◆ Work task
Lines holding the string "beside" are the ones to copy; find them all in the data.

---- Data

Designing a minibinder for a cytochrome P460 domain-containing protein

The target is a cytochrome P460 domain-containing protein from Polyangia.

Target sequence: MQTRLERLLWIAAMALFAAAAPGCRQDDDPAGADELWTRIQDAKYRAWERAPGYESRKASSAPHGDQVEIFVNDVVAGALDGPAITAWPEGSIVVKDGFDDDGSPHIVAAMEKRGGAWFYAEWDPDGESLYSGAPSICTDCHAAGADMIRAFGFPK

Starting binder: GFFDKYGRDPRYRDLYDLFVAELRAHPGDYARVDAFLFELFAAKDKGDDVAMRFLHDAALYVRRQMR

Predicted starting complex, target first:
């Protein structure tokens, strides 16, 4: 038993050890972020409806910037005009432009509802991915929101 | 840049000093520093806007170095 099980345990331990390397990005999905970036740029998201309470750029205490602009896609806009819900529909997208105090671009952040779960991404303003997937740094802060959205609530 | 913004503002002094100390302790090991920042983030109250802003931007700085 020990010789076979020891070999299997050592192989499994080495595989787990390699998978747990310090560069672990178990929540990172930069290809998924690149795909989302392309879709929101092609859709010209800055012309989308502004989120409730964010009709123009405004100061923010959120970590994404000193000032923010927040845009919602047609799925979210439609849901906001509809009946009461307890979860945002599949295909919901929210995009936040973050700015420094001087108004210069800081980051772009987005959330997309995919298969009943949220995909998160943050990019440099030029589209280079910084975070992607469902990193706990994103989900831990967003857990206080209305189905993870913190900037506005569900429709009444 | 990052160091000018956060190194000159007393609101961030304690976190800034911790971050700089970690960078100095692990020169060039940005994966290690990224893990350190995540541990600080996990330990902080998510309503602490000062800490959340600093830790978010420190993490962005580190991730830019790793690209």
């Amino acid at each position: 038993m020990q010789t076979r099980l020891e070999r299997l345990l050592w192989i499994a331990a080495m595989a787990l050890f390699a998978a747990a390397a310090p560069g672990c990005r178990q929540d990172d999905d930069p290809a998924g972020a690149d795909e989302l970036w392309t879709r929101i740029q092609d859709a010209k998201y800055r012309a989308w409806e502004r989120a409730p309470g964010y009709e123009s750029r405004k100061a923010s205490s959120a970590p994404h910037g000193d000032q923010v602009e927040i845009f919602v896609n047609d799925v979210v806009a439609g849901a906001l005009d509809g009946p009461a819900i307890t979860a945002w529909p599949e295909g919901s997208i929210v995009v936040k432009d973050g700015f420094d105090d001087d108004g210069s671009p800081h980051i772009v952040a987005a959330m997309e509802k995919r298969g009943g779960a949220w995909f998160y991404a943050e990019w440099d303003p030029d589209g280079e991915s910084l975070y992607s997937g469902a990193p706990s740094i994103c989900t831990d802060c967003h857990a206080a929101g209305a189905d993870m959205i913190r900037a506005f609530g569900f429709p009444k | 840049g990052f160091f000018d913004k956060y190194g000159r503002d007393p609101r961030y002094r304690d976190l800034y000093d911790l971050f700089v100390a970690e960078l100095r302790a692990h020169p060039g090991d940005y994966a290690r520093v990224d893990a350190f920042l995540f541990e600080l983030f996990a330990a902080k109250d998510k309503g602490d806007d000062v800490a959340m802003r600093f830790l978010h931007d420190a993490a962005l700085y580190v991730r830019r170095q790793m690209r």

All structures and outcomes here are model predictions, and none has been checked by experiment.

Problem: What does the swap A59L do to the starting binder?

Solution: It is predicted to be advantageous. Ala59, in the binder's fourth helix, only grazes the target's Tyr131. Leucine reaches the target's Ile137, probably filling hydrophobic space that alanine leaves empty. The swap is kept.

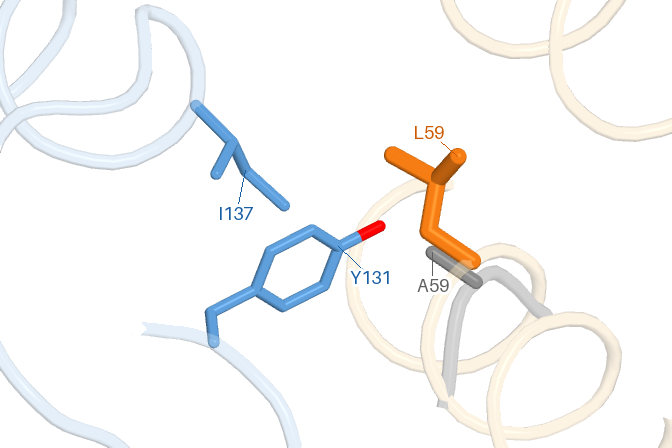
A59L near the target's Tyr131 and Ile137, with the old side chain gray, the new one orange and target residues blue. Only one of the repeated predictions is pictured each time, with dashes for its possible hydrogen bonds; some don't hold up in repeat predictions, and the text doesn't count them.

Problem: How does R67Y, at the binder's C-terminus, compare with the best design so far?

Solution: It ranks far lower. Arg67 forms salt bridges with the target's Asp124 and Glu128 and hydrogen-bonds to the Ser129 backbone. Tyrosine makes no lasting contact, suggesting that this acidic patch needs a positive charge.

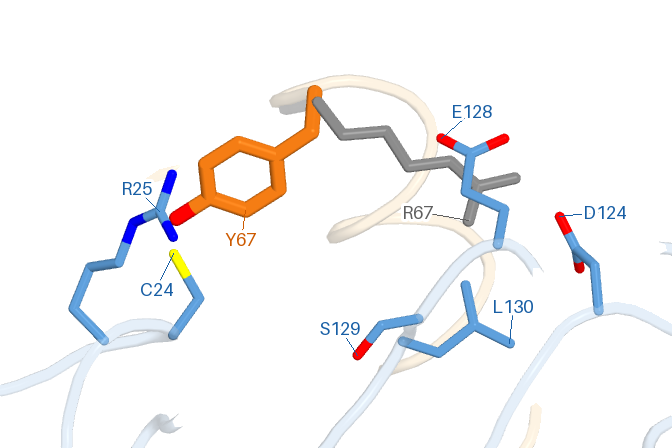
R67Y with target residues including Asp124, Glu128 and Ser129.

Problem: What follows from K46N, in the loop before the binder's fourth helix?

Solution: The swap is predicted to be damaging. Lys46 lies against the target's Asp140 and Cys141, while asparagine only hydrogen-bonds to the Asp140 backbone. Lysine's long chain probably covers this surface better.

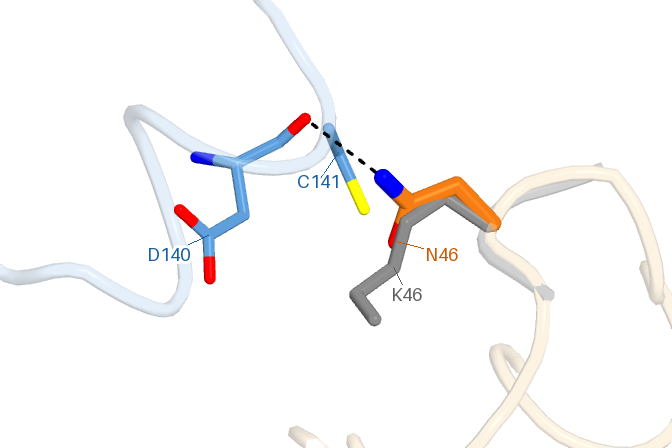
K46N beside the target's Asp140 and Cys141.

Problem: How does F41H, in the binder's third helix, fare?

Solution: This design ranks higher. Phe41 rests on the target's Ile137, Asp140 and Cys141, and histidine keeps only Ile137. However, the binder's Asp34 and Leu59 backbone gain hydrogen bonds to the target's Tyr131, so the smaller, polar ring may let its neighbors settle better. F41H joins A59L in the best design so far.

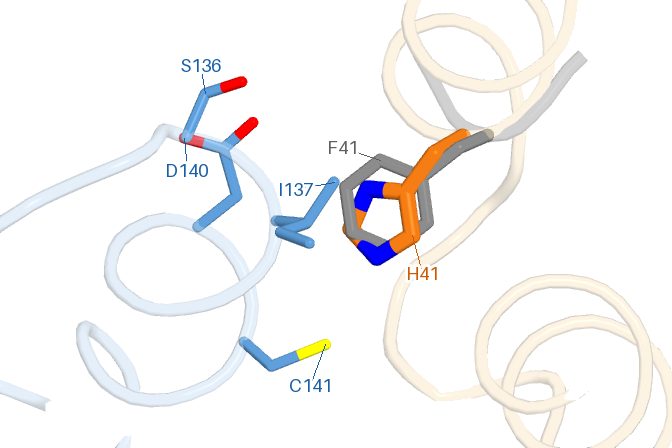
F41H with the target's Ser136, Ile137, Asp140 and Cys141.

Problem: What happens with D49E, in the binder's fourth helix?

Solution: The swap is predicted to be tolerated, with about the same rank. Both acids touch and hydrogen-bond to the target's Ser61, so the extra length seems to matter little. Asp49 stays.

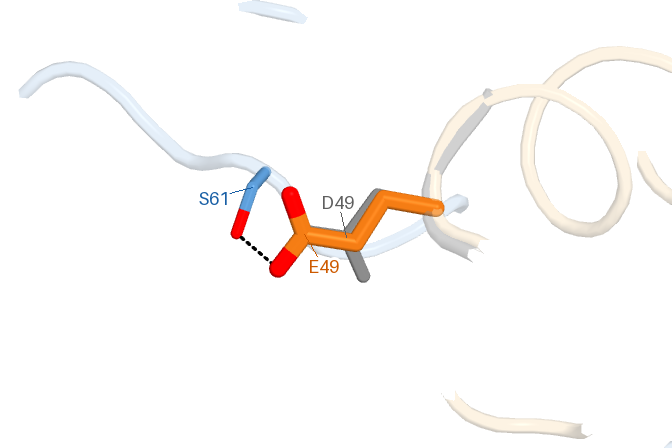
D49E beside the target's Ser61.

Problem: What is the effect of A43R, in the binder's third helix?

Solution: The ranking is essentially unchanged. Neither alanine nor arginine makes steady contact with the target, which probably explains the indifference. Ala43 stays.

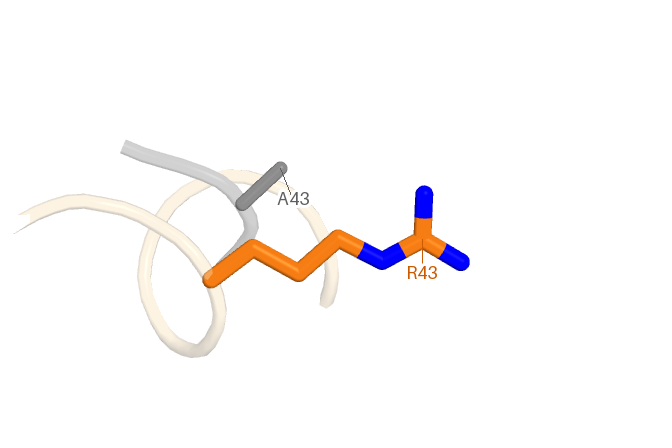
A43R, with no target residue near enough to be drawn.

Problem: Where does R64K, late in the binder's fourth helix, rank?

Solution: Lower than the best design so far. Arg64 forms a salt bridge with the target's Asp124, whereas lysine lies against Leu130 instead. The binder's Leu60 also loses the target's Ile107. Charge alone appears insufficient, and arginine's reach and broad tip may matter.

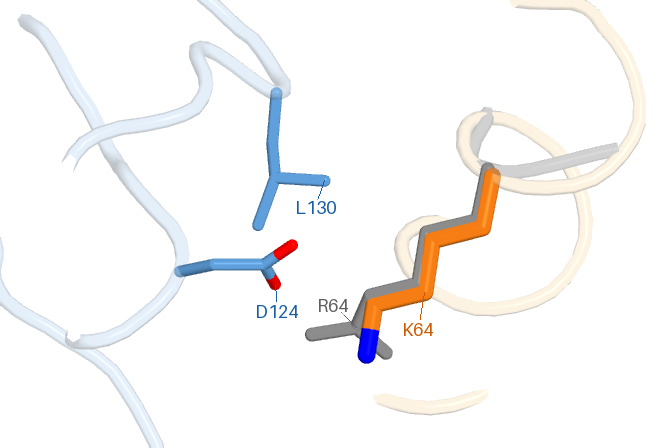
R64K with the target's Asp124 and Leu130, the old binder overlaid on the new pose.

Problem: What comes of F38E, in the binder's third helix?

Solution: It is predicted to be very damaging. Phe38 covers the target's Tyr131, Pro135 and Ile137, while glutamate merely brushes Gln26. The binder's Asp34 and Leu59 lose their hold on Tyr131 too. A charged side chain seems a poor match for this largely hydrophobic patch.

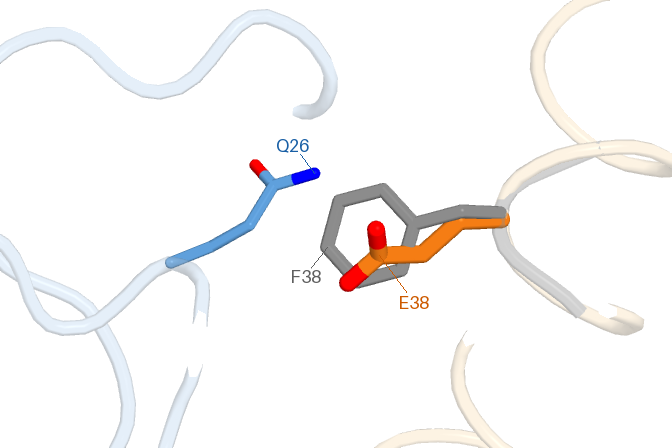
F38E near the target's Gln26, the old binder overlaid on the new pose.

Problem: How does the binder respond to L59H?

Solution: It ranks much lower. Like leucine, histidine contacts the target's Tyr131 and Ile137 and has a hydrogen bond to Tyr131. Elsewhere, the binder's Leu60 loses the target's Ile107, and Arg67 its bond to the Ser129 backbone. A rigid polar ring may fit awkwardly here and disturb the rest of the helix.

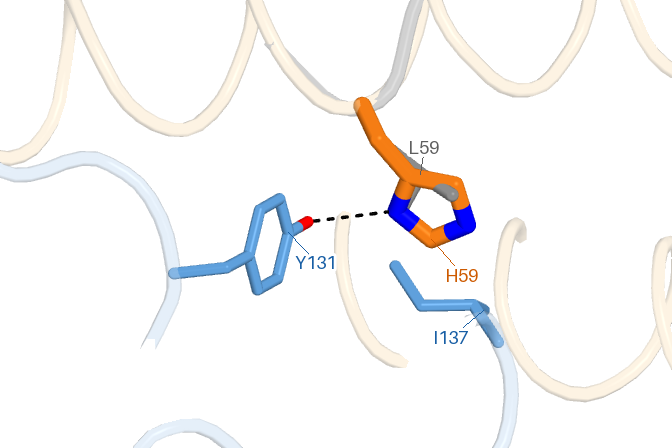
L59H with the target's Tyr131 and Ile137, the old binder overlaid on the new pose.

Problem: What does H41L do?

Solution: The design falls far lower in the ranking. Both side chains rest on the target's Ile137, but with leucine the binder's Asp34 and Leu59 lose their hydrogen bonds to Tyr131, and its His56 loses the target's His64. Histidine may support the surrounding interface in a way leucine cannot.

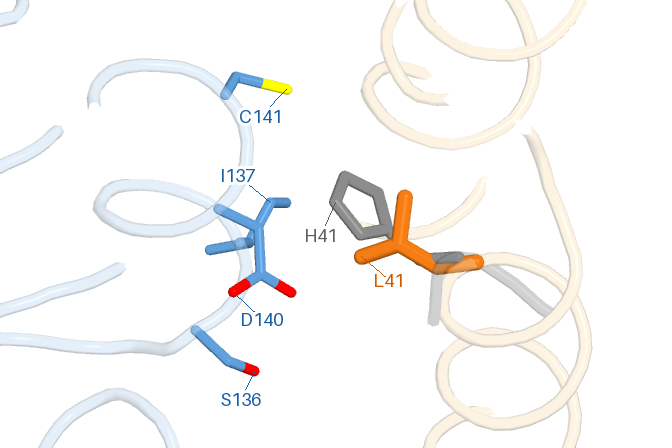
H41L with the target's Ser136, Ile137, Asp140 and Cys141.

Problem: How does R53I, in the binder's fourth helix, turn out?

--------

◆ Solution to this task
K46N beside the target's Asp140 and Cys141.
D49E beside the target's Ser61.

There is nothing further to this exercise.